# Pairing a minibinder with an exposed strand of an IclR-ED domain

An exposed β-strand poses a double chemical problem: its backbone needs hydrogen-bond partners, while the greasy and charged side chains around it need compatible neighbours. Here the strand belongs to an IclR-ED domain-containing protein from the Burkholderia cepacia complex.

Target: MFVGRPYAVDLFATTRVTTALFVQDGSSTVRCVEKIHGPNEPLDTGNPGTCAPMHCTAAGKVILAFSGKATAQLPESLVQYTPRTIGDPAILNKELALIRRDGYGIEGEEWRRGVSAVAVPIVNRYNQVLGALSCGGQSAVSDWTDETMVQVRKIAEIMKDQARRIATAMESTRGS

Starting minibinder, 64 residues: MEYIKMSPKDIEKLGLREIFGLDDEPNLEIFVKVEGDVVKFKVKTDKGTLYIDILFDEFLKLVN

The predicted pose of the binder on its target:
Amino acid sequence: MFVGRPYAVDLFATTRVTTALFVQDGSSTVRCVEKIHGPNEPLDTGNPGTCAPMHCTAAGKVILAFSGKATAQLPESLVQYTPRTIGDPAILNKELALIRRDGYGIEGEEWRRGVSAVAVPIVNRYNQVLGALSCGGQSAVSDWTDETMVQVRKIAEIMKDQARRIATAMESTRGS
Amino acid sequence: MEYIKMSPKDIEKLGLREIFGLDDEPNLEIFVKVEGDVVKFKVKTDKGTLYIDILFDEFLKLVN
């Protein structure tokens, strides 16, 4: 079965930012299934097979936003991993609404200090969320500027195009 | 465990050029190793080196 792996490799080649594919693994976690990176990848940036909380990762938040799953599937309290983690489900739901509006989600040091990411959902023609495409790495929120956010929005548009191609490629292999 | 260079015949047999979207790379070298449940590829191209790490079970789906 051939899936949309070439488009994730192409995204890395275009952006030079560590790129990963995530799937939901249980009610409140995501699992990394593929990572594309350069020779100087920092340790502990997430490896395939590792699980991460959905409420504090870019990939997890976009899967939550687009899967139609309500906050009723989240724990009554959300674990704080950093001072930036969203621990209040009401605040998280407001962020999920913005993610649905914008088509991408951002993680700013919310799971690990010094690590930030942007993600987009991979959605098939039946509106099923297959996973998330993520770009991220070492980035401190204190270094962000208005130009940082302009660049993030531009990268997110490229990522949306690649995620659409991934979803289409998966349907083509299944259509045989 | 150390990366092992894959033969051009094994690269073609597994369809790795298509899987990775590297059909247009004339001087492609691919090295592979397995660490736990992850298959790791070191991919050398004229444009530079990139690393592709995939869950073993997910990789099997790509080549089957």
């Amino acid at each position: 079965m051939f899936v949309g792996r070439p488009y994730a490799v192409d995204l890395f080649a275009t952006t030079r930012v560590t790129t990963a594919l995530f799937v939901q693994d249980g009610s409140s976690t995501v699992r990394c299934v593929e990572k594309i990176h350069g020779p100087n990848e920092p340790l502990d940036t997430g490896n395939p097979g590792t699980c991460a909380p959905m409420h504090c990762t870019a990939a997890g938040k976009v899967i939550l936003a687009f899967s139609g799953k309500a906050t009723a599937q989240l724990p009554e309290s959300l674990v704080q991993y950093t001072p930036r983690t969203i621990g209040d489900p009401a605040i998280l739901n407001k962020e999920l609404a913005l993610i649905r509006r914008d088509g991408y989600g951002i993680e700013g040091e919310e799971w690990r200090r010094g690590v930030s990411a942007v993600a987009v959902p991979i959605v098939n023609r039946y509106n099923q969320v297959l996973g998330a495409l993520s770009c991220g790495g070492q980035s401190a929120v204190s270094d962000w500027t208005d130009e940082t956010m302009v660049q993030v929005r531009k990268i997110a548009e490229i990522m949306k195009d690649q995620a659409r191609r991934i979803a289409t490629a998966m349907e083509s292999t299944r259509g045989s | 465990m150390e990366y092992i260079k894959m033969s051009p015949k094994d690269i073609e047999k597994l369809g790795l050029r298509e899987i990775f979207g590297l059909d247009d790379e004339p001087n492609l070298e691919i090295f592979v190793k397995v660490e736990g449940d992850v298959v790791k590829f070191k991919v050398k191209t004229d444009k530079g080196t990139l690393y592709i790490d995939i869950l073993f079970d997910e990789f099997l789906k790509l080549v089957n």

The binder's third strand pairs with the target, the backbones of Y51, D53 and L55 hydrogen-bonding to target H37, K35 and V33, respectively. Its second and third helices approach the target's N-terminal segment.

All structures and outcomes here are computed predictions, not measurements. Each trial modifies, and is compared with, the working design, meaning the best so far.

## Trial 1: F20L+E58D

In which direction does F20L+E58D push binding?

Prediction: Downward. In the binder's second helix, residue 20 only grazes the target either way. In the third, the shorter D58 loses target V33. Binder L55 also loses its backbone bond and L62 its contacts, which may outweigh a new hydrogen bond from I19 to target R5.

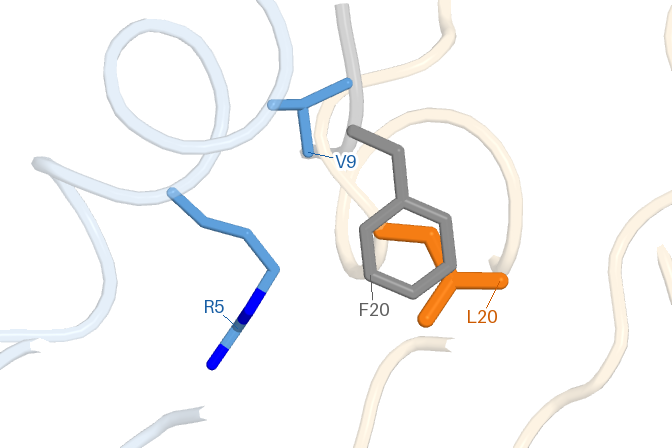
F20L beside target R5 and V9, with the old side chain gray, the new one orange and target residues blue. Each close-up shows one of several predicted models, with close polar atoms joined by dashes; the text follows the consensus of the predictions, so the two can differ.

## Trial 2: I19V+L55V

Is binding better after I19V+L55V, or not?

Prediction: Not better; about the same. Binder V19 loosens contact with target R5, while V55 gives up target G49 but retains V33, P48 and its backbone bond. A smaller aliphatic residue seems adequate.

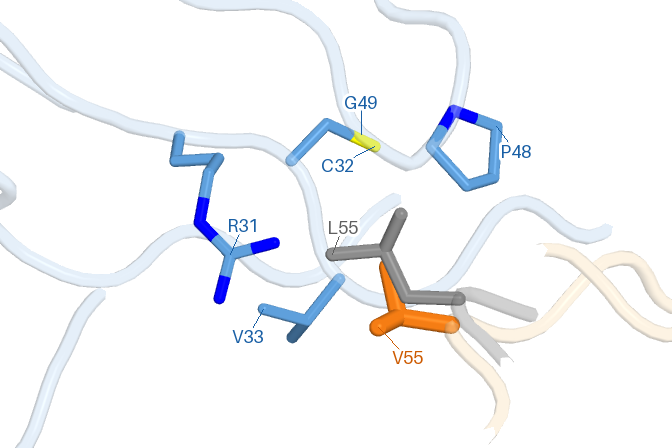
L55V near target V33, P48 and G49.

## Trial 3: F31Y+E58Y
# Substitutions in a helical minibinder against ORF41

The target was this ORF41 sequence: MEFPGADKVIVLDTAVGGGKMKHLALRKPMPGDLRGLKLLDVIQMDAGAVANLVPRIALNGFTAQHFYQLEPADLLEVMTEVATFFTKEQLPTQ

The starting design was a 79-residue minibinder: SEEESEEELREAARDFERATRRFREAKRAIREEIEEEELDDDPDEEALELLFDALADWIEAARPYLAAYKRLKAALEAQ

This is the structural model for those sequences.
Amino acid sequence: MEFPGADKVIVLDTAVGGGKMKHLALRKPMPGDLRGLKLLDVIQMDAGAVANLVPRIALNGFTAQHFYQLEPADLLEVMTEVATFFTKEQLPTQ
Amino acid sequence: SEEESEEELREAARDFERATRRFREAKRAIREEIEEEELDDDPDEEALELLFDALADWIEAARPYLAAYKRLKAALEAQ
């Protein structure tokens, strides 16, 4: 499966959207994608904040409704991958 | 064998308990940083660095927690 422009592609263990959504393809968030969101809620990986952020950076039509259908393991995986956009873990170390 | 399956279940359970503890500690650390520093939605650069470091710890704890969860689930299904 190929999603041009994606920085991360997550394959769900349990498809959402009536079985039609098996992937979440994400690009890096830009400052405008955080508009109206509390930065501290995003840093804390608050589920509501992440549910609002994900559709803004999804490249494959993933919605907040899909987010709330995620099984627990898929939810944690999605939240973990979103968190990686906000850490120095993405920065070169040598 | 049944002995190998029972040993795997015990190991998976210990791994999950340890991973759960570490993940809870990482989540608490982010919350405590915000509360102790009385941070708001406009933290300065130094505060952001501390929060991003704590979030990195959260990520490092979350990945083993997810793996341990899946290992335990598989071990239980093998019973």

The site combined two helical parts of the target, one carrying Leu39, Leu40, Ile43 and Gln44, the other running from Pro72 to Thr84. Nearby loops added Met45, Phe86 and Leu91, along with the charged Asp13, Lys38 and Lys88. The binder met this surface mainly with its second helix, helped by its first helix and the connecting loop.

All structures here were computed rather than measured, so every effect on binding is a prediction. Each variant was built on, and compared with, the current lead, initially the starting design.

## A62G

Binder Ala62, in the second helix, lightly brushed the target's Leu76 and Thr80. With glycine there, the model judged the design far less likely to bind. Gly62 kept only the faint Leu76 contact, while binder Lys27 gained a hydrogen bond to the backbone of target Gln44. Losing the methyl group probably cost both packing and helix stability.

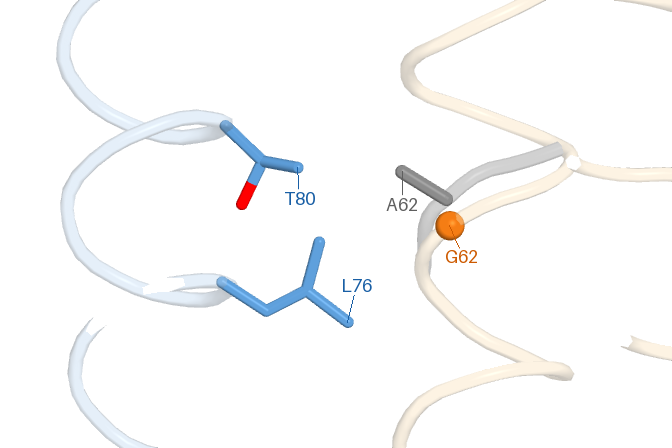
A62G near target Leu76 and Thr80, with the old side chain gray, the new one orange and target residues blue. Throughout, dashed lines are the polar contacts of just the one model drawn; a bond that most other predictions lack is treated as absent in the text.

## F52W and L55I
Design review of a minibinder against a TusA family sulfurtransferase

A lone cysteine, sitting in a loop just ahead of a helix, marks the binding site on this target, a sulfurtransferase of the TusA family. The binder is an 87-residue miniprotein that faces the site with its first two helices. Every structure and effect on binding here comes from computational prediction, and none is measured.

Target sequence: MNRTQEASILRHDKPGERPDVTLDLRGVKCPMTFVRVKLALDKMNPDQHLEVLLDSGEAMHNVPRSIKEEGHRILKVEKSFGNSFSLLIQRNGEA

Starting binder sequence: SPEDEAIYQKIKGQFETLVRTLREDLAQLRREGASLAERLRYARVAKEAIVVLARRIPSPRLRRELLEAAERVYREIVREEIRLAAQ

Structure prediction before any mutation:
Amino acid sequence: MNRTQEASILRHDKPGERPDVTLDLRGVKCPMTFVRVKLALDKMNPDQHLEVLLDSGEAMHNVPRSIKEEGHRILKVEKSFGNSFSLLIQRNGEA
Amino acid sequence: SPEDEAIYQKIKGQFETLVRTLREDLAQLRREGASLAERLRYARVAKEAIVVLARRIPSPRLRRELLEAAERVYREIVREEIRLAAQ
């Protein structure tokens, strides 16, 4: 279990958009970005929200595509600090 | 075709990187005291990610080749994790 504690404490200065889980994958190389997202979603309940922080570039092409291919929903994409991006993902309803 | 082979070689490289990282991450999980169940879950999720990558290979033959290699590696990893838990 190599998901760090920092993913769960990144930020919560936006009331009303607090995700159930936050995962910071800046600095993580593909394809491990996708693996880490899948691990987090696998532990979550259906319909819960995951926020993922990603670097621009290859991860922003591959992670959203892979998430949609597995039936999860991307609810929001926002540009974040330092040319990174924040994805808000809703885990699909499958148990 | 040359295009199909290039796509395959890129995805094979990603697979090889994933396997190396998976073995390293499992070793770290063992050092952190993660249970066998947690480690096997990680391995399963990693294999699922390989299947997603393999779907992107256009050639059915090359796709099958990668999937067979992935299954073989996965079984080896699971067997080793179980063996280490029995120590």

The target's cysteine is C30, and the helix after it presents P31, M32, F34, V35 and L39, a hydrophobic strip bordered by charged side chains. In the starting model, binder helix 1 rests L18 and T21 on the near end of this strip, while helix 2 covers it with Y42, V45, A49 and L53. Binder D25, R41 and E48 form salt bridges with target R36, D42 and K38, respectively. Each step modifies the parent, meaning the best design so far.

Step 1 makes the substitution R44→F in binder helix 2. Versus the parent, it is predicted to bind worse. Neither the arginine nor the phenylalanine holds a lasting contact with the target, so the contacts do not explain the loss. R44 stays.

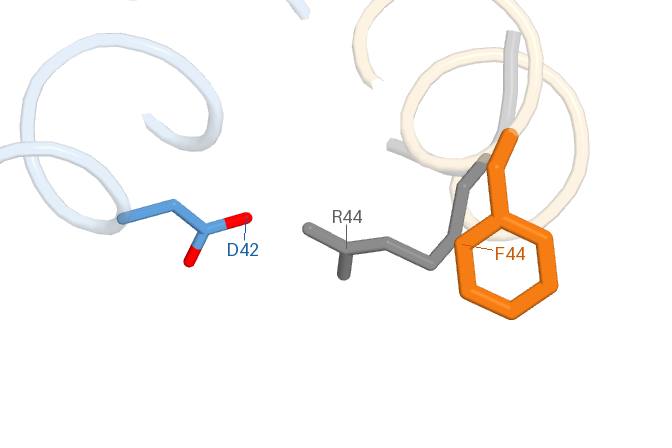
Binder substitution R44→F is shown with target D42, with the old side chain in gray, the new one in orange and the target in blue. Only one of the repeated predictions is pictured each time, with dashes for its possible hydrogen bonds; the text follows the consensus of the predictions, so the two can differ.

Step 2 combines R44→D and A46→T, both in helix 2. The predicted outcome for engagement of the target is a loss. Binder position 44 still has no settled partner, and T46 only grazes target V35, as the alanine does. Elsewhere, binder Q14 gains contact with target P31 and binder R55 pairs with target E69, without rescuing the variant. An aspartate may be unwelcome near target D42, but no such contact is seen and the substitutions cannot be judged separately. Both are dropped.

================

The problem:
Set down, unchanged, only those lines above that fall between the line with "The binder's third" and the line with "In which direction", the two end lines included.

Exercise solution:
The binder's third strand pairs with the target, the backbones of Y51, D53 and L55 hydrogen-bonding to target H37, K35 and V33, respectively. Its second and third helices approach the target's N-terminal segment.

All structures and outcomes here are computed predictions, not measurements. Each trial modifies, and is compared with, the working design, meaning the best so far.

## Trial 1: F20L+E58D

In which direction does F20L+E58D push binding?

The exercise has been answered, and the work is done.